──────── PROVIDED MATERIAL ────────

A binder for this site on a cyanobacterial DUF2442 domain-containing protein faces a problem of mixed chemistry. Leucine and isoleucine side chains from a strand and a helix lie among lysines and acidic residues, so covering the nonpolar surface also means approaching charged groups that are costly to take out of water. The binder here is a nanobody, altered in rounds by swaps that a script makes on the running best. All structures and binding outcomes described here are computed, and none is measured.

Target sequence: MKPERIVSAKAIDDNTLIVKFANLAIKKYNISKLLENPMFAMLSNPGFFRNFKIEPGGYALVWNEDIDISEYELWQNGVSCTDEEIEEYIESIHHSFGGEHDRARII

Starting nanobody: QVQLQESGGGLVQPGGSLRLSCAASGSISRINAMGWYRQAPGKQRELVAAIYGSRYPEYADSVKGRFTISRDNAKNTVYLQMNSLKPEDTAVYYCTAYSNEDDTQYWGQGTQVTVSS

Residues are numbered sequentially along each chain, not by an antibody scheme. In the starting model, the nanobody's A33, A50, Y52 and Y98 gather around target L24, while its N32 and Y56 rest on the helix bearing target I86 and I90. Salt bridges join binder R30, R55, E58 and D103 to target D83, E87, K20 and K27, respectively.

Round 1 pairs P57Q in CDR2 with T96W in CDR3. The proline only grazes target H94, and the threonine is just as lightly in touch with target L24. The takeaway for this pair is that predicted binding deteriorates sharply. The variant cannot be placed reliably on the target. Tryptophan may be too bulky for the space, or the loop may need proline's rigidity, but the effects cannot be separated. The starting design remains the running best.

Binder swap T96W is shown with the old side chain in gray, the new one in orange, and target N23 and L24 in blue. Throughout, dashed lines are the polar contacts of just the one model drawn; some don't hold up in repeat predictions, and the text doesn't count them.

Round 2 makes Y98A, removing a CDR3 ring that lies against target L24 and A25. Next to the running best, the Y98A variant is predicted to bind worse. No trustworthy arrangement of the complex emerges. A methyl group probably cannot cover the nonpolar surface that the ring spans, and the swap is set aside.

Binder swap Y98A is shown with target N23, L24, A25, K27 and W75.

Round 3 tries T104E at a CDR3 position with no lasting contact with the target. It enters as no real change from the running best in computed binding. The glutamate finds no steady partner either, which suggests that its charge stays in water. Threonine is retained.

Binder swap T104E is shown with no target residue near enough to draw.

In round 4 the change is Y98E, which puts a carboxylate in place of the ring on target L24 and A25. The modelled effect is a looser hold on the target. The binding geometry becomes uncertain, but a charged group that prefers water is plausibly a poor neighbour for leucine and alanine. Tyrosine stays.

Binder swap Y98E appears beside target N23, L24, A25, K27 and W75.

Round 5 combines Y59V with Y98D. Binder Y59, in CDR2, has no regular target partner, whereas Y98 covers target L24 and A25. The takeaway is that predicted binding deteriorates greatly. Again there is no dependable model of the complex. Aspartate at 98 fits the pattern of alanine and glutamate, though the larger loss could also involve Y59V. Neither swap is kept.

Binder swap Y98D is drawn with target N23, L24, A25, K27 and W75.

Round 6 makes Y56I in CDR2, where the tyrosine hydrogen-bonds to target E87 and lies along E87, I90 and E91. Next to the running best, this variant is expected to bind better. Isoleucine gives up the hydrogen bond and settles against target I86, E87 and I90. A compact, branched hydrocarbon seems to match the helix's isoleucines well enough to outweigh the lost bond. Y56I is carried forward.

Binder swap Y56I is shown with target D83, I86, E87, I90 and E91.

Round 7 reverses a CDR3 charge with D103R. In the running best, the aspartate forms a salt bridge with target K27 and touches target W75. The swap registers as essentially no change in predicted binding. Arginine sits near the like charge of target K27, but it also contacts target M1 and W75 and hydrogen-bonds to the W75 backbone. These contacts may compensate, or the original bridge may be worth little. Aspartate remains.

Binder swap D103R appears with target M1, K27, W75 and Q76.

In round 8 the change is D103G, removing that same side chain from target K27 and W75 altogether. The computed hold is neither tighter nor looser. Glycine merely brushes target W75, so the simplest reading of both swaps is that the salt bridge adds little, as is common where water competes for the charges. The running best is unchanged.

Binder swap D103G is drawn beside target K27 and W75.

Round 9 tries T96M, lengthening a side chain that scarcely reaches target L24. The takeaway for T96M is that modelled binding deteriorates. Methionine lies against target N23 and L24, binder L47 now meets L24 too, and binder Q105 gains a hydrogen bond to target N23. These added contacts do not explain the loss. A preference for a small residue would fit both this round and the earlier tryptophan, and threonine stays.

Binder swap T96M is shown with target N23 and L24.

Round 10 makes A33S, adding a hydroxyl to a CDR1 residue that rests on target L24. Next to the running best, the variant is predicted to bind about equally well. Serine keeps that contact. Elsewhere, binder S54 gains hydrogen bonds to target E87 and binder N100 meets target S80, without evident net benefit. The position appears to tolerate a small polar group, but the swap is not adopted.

────────

__WORK ITEM__: Given the word "bonds", show every line of the records that contains it.

__WRITTEN RESPONSE__:
Round 6 makes Y56I in CDR2, where the tyrosine hydrogen-bonds to target E87 and lies along E87, I90 and E91. Next to the running best, this variant is expected to bind better. Isoleucine gives up the hydrogen bond and settles against target I86, E87 and I90. A compact, branched hydrocarbon seems to match the helix's isoleucines well enough to outweigh the lost bond. Y56I is carried forward.
Round 7 reverses a CDR3 charge with D103R. In the running best, the aspartate forms a salt bridge with target K27 and touches target W75. The swap registers as essentially no change in predicted binding. Arginine sits near the like charge of target K27, but it also contacts target M1 and W75 and hydrogen-bonds to the W75 backbone. These contacts may compensate, or the original bridge may be worth little. Aspartate remains.
Round 10 makes A33S, adding a hydroxyl to a CDR1 residue that rests on target L24. Next to the running best, the variant is predicted to bind about equally well. Serine keeps that contact. Elsewhere, binder S54 gains hydrogen bonds to target E87 and binder N100 meets target S80, without evident net benefit. The position appears to tolerate a small polar group, but the swap is not adopted.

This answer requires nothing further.